Мои внутренности скручиваются в болезненный узел.
Я не знаю, как она узнала правду, но это бессмысленно. Каденс знала, что ее мама работает с моим отцом. Она знала, что отцу нельзя доверять... почему она пошла к нему, а не ко мне? Почему она решила убежать, а не поговорить со мной?
Шаги раздаются в коридоре снаружи.
Папин взгляд перескакивает на дверь, и его ухмылка становится еще шире. Я вижу это выражение и слишком поздно понимаю, почему он так много болтает, хотя обычно держит свои карты при себе.
Это ловушка.
Мои глаза расширяются, когда я вижу полицейских, заполнивших комнату. Люсьен и Рон отходят в сторону, пока полицейский занимает их место.
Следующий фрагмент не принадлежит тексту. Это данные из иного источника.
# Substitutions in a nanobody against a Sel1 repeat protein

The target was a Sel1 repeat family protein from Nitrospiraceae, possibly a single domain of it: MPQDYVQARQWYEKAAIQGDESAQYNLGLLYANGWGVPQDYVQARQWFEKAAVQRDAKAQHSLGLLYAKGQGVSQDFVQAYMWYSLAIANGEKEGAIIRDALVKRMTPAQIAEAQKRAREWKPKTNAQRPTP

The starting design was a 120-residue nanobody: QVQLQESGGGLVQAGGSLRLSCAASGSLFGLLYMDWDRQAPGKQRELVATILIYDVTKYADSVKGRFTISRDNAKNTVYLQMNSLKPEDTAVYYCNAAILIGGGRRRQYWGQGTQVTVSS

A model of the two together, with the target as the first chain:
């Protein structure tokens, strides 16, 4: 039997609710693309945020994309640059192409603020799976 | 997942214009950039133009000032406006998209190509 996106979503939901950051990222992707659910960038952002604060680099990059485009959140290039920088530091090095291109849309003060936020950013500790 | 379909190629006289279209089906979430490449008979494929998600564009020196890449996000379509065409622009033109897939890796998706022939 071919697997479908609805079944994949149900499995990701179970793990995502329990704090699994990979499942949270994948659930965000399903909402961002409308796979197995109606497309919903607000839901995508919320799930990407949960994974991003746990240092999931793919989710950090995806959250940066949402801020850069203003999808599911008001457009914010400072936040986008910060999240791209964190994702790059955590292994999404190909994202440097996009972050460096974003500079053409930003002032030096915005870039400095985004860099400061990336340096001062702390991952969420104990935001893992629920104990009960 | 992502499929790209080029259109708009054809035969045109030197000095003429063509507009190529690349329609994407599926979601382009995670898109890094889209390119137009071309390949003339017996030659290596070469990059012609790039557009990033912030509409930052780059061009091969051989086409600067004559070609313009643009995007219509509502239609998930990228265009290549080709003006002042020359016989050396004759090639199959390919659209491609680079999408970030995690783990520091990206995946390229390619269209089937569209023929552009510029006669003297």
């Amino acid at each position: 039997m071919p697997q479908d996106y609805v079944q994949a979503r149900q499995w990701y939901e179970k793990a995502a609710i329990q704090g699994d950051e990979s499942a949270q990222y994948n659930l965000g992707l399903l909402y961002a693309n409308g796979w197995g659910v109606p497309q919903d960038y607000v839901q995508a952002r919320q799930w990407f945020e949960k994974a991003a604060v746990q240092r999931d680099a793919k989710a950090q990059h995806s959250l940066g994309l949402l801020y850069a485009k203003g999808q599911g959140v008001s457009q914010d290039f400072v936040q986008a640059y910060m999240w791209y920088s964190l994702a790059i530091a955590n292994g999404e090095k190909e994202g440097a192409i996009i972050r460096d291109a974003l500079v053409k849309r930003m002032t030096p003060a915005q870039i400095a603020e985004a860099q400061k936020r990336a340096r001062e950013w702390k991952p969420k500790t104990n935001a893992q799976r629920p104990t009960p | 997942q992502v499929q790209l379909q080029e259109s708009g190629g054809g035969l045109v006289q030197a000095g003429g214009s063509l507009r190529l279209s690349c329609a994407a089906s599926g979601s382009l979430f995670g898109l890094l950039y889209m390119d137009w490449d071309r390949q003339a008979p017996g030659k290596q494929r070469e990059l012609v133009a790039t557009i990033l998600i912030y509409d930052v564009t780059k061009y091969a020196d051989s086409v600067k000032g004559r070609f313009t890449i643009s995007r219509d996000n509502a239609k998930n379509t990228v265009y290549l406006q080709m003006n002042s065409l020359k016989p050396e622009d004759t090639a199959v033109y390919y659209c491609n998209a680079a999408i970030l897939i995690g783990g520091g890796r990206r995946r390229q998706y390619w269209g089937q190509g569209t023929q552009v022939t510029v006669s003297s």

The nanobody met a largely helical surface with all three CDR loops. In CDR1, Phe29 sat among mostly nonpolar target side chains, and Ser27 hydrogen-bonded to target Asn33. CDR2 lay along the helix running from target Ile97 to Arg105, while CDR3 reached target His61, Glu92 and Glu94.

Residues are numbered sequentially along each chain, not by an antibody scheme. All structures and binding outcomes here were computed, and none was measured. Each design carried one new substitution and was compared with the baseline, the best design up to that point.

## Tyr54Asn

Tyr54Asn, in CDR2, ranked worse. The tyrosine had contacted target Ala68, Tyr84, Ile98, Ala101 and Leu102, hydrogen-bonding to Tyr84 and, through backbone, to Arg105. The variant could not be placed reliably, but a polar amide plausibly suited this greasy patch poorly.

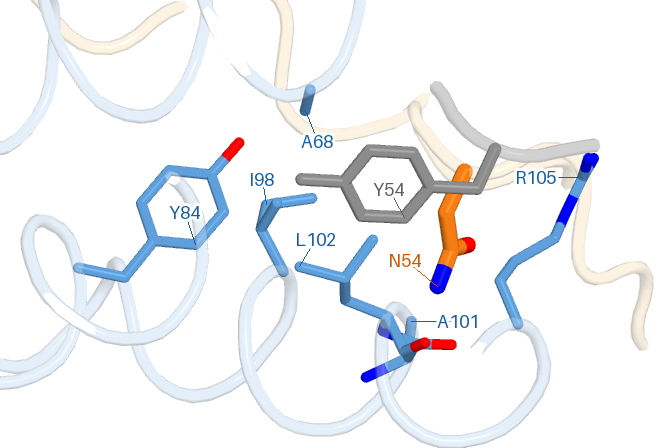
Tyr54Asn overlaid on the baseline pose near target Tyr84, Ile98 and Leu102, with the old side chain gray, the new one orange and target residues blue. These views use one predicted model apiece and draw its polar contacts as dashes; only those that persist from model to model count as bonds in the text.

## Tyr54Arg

Наручники холодные, когда они защелкиваются на моем запястье. Я все еще нахожусь в шоке от слов отца, и мне требуется время, чтобы осознать происходящее.
Как только я это делаю, я начинаю бороться.
— Какого черта вы делаете? Снимите с меня наручники!
Никто меня не слушает.
— Мне нужно найти свою невесту. Мне нужно...
Остаток моих слов превращается в задыхающийся вздох, когда меня вдавливают в землю.
— Осторожно. Осторожно. Он все еще мой сын. — Говорит отец, ухмыляясь, как змея.
Мои глаза горят от гнева, но я беспомощен, и он это знает.
— Датч Кросс, вы арестованы за незаконное хранение наркотиков. Вы имеете право хранить молчание. Вы имеете право на адвоката...
Я не обращаю внимания на полицейских, мой взгляд устремлен на отца.
— Если я сделаю это, то не смогу оторвать её от меня.
— О, Датч. — Отец наклоняет голову и смотрит на меня так, как взрослый смотрел бы на детскую картину. — Неужели ты не понимаешь? Девушка, которую, как ты думал, ты знаешь, в которую ты влюбился, ушла. Ты больше никогда ее не найдешь.